Conscientes de que la pelea principal con el kirchnerismo se dará en territorio bonaerense, los organizadores de la campaña planean que las recorridas de al menos las ciudades cabecera como La Plata, Mar del Plata o Bahía Blanca sean encabezadas por el presidente Mauricio Macri, dijeron a Télam fuentes del oficialismo.

«La diferencia con el kirchnerismo es que ellos a Cristina (Kirchner) la esconden para subir, nosotros en cambio a Mauricio lo tenemos que mostrar más para subir», graficó uno de los armadores de la campaña en tierra de María Eugenia Vidal, al término de un encuentro entre candidatos a intendente realizado hoy en oficinas del PRO.
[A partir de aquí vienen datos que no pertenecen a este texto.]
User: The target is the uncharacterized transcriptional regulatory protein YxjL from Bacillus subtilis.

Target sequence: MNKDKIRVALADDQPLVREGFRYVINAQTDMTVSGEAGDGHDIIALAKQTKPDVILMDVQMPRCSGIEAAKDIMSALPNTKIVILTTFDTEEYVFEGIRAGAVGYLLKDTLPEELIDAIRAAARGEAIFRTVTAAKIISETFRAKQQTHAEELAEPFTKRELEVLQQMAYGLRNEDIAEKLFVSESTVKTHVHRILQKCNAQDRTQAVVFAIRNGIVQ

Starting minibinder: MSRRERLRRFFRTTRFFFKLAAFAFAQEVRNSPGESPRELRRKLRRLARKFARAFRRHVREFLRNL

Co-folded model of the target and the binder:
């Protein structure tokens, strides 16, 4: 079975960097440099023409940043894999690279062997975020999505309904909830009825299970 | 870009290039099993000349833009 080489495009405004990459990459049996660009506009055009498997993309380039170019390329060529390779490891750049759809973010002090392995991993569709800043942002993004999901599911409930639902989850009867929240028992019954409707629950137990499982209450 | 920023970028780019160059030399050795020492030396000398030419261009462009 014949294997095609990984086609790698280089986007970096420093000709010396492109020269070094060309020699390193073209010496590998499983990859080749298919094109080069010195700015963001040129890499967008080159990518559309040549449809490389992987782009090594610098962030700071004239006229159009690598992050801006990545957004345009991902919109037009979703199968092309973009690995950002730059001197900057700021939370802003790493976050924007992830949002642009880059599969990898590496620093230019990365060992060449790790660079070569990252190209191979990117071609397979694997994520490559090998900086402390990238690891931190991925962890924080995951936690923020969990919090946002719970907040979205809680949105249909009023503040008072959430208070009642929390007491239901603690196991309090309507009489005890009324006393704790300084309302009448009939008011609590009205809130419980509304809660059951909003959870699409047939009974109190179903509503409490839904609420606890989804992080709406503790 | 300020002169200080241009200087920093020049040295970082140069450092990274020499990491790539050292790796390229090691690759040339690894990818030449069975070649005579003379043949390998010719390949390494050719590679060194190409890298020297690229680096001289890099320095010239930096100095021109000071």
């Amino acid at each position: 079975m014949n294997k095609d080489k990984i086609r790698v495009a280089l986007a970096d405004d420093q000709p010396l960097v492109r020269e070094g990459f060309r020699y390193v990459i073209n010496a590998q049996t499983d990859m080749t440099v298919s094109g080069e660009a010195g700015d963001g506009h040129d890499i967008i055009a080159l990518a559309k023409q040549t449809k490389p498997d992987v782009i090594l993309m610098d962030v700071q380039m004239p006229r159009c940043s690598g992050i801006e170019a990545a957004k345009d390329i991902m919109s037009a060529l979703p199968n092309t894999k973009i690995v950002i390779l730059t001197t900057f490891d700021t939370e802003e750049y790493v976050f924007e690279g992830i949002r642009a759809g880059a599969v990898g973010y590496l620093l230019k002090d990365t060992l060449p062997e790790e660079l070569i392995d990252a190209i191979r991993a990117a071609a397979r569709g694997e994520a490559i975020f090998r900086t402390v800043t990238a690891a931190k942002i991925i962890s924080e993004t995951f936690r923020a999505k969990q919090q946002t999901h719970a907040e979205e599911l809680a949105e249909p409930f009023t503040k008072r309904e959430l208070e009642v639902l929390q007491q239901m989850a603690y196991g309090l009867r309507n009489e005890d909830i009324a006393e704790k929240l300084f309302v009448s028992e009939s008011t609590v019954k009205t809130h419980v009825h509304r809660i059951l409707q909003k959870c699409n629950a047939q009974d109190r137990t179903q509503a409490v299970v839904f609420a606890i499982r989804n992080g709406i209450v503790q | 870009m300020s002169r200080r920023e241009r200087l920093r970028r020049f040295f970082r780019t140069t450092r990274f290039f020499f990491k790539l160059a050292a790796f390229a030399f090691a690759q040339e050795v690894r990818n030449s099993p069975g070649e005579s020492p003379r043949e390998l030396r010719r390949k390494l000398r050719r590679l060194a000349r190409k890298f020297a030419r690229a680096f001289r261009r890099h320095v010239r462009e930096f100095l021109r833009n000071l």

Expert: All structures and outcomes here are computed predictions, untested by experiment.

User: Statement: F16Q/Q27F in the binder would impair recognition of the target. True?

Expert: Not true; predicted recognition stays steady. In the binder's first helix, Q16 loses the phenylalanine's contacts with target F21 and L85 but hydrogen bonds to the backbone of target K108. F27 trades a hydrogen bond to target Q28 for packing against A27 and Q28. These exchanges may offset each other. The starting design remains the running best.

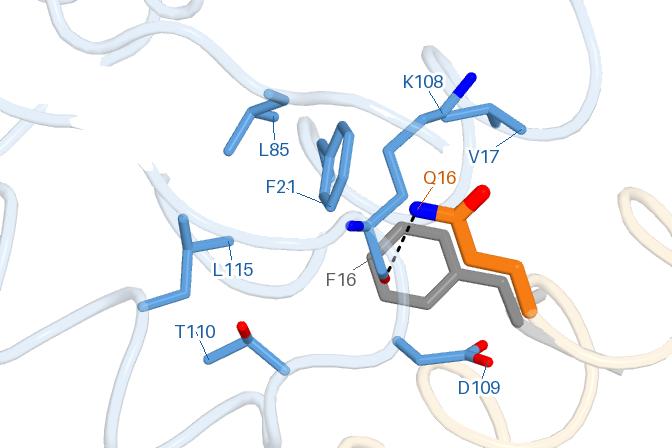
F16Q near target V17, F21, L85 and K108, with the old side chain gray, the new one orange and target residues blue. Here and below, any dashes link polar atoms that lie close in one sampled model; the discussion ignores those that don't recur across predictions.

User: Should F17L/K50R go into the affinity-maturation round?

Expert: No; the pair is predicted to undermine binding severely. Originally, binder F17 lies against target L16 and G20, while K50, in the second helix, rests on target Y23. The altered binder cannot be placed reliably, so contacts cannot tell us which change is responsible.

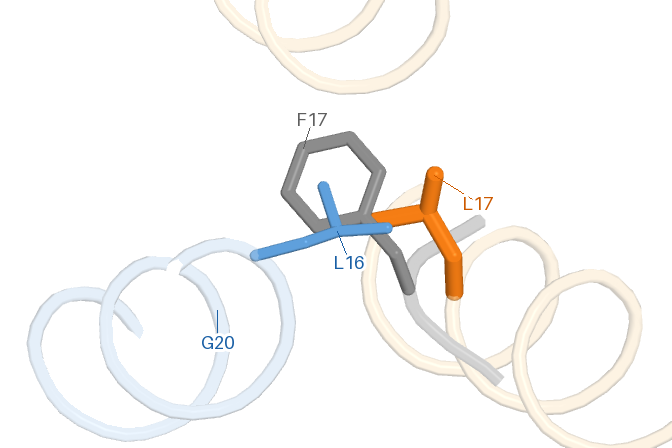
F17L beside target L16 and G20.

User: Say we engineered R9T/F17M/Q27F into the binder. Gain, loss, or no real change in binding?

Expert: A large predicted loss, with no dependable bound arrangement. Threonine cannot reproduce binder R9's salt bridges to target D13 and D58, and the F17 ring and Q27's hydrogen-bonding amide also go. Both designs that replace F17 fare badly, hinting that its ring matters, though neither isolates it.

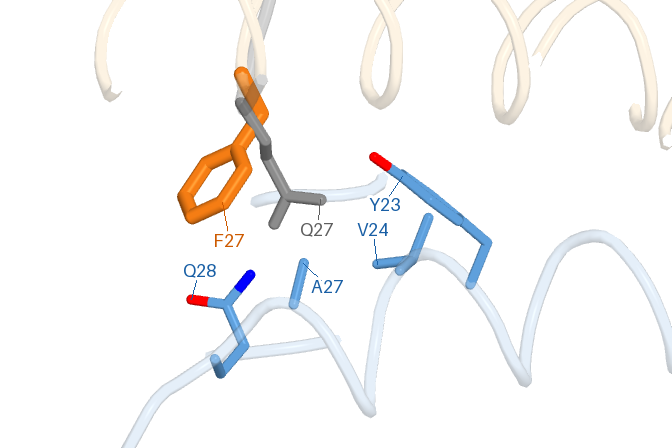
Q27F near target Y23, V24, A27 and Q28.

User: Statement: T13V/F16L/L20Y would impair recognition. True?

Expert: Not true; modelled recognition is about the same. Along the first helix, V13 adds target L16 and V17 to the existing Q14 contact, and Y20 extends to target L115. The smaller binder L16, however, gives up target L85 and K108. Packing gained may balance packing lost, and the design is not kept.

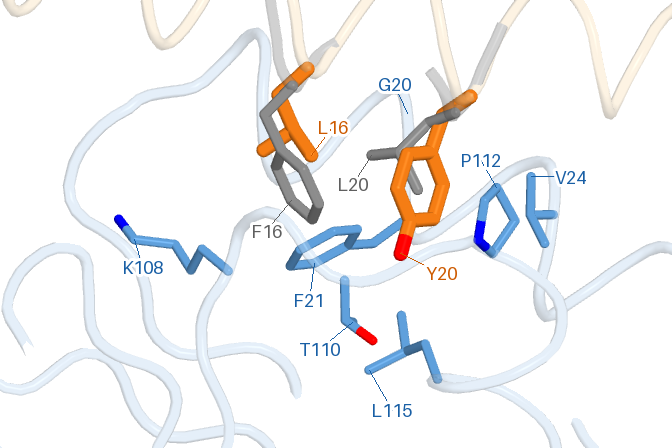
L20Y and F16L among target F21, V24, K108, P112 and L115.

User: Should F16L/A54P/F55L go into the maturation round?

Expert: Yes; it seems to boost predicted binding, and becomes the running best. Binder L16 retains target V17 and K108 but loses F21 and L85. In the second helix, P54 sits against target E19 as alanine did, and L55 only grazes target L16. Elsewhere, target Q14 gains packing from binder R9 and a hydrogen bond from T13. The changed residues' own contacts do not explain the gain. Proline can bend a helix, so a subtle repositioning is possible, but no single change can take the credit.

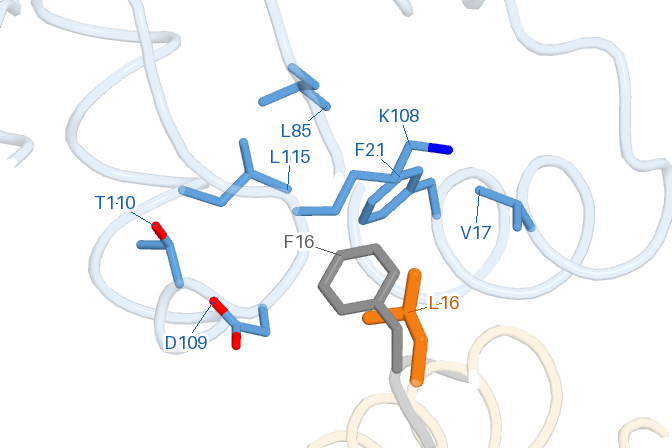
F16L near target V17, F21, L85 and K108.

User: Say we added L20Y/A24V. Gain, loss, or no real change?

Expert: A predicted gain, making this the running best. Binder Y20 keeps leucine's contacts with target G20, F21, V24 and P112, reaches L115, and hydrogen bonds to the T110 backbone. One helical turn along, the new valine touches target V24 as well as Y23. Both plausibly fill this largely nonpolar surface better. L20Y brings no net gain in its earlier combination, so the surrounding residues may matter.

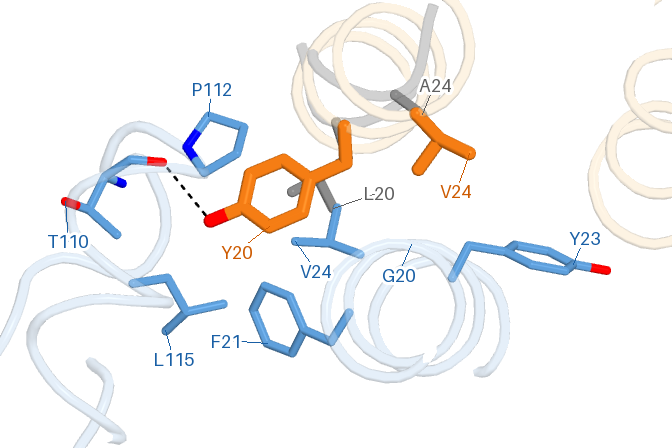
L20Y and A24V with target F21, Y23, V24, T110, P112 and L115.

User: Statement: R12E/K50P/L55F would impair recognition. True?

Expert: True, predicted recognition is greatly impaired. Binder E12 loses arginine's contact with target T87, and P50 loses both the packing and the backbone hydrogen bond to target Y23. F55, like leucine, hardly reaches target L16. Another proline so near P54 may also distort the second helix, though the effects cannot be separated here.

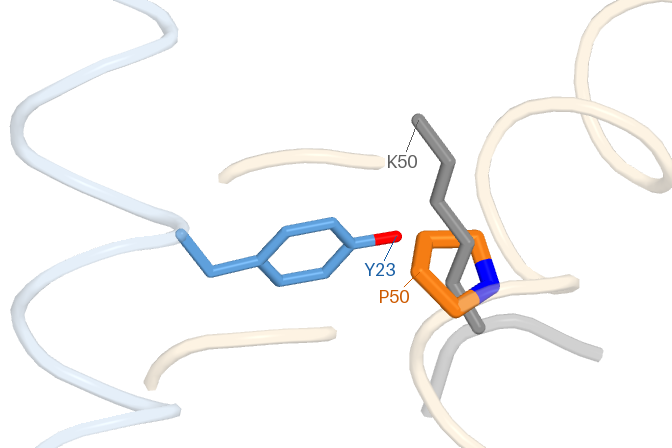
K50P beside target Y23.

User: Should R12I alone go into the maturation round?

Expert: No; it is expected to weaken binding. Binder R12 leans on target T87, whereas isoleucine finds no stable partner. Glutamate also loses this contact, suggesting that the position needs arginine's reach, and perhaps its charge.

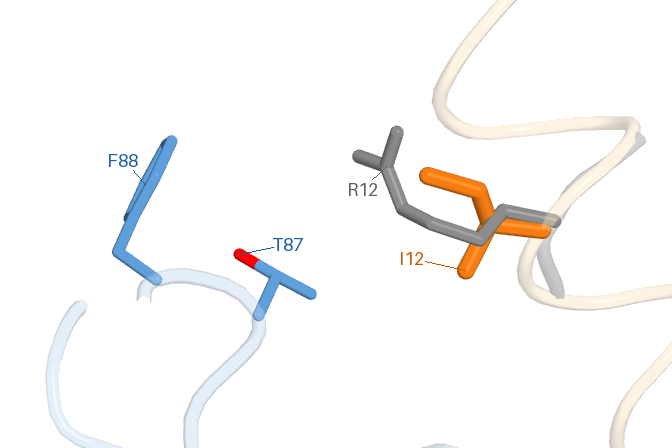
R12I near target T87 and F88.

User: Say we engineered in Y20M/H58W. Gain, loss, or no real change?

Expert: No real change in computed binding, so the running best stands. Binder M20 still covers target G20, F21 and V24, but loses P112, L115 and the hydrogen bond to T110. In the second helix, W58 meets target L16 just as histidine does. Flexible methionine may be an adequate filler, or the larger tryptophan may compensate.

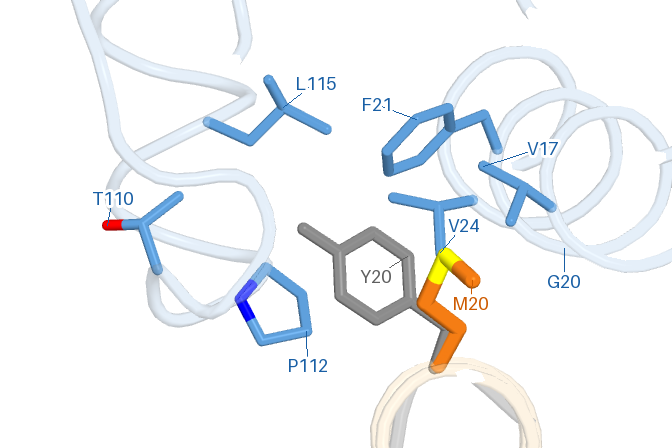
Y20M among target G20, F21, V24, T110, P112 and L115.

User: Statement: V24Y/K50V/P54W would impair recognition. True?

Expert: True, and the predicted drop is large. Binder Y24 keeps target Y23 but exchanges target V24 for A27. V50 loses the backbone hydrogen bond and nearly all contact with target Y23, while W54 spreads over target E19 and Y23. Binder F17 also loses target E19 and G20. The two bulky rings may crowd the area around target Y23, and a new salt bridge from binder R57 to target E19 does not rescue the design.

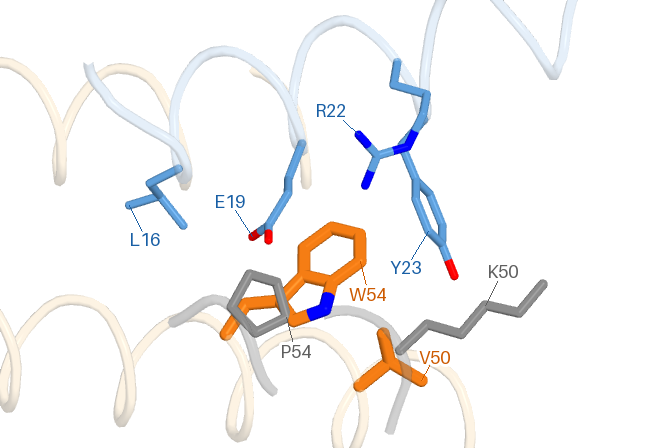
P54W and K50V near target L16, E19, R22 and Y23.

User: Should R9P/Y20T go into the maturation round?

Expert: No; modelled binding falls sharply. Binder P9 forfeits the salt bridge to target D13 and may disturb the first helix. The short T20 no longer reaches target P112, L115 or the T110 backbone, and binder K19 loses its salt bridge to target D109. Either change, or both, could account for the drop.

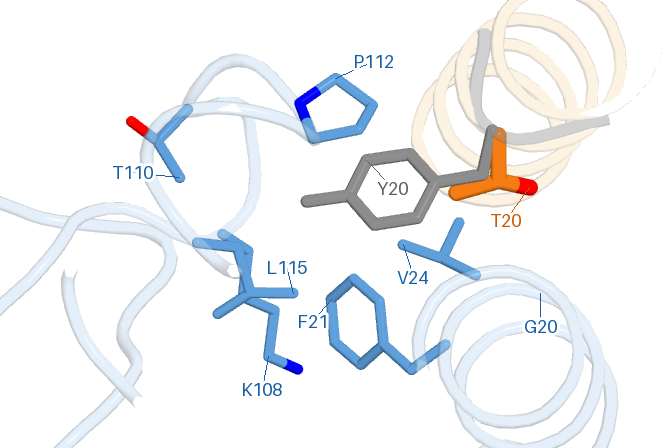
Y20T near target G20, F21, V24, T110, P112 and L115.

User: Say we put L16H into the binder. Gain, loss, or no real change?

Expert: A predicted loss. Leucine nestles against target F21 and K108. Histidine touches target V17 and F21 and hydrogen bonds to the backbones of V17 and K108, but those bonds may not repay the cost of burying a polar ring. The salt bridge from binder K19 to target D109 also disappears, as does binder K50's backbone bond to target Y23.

En la provincia, la campaña estará basada en los tradicionales timbreos, la colocación de mesas en las principales esquinas de cascos céntricos, recorridas, reparto de folletos con las propuestas y las boletas y, especialmente, en las charlas cara a cara con los vecinos sobre los problemas locales, adelantaron dirigentes que participaron del armado electoral.

«No va a haber actos masivos, como siempre, porque no tiene que ver con nuestra esencia, vamos a dar la discusión sobre la realidad nacional, pero haciendo foco en los temas locales, en los problemas de los vecinos en cada localidad», declaró uno de los candidatos a intendente, quien admitió que las encuestas no les son del todo favorables al oficialismo en el principal distrito del país.

Los referentes consultados deducen que perdieron votos respecto de la elección de 2017 como consecuencia de la crisis económica, y que por esa razón pondrán especial énfasis en el votante de Cambiemos «desencantado o enojado», y en los indecisos que quedaron a la deriva después del acuerdo de Sergio Massa con el kirchnerismo.